Throughout the entries below, report every line where "beside" is found.

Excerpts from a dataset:
━━━━━━━━━━━━━━━━━━━━
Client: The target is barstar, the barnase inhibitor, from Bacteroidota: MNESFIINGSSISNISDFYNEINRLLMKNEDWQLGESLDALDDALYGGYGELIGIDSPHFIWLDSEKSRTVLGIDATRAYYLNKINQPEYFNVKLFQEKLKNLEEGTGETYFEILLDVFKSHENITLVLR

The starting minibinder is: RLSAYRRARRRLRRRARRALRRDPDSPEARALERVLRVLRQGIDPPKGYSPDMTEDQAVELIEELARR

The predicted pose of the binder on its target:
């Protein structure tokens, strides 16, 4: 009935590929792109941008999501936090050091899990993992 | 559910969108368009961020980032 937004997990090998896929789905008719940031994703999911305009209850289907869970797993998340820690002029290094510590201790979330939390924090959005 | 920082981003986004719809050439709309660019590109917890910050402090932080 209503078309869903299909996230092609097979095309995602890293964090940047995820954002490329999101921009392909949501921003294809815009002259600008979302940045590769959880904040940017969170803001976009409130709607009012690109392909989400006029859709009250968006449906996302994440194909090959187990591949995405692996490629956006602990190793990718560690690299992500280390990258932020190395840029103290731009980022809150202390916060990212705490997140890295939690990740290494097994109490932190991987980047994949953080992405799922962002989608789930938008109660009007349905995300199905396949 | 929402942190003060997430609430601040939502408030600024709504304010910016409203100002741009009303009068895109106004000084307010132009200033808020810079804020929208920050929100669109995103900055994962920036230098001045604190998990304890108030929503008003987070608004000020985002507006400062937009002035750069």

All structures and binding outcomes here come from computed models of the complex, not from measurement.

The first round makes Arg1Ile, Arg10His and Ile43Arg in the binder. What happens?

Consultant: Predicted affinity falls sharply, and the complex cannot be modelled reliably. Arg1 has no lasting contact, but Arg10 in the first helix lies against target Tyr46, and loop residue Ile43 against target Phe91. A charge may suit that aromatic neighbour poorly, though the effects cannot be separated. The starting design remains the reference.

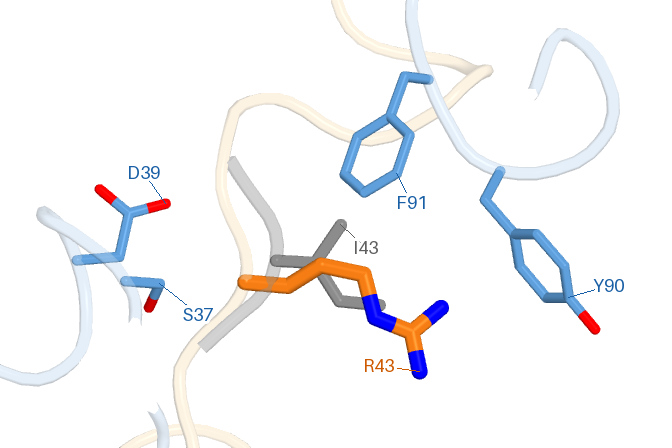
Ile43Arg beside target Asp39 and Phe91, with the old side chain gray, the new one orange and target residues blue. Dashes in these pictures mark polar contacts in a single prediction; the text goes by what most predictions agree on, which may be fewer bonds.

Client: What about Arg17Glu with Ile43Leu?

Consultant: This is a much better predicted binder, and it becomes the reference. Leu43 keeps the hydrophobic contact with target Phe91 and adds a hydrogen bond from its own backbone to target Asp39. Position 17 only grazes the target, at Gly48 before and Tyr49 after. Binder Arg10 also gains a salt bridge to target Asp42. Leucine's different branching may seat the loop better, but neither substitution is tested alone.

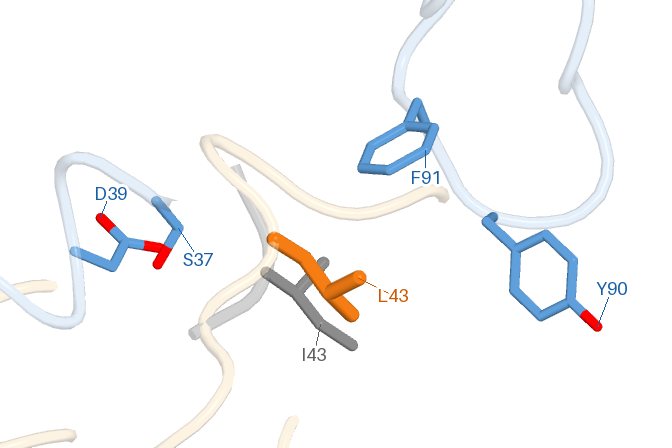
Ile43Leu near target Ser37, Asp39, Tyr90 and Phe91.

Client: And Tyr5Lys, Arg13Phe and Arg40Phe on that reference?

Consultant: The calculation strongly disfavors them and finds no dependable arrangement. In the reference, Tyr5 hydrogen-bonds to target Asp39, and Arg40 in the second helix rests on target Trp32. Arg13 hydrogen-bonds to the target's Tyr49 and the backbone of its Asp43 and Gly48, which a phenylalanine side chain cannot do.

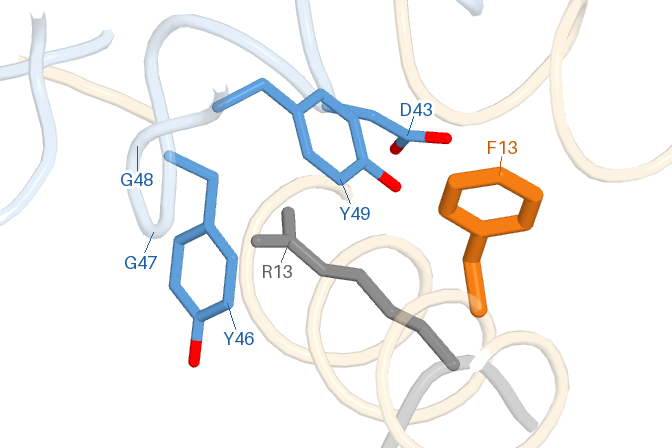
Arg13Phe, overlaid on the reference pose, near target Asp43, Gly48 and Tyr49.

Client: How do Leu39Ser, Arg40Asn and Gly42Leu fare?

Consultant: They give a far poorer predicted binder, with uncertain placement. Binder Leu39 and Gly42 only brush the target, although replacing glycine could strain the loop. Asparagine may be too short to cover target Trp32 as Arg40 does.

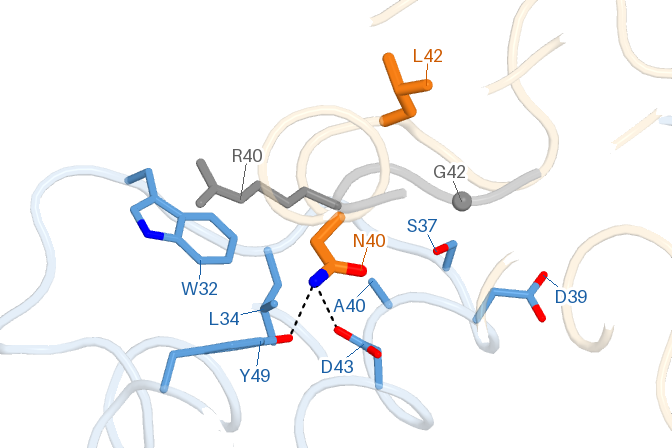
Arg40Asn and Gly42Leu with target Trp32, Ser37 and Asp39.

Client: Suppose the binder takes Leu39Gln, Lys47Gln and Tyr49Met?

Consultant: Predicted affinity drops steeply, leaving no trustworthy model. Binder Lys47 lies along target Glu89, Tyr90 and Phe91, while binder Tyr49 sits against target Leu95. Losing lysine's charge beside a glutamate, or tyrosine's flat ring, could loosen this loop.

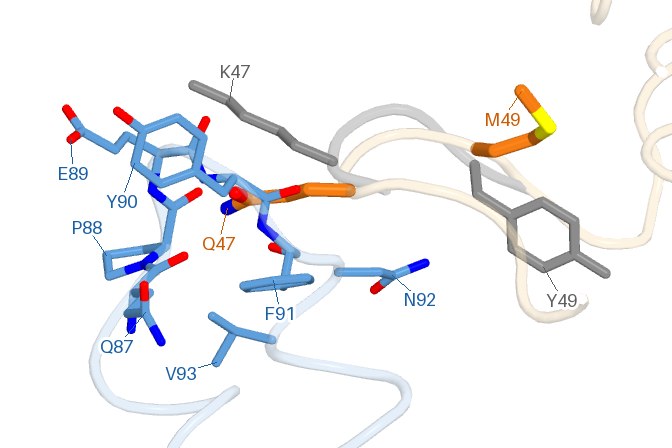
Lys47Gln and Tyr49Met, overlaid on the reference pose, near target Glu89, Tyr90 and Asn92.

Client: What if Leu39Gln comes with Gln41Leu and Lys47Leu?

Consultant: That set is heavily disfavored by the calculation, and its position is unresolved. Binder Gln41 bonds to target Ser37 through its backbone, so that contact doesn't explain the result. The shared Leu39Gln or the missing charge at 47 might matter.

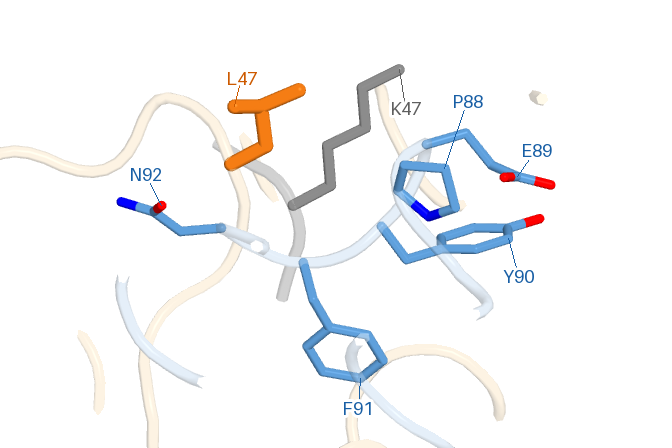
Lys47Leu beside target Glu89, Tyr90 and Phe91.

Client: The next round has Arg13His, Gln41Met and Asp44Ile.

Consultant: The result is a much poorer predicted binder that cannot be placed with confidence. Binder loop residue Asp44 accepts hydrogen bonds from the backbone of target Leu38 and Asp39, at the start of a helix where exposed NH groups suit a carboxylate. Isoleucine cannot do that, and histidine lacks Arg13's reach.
━━━━━━━━━━━━━━━━━━━━
▶ **SOLUTION TO THE EXERCISE**:
Ile43Arg beside target Asp39 and Phe91, with the old side chain gray, the new one orange and target residues blue. Dashes in these pictures mark polar contacts in a single prediction; the text goes by what most predictions agree on, which may be fewer bonds.
Consultant: Predicted affinity drops steeply, leaving no trustworthy model. Binder Lys47 lies along target Glu89, Tyr90 and Phe91, while binder Tyr49 sits against target Leu95. Losing lysine's charge beside a glutamate, or tyrosine's flat ring, could loosen this loop.
Lys47Leu beside target Glu89, Tyr90 and Phe91.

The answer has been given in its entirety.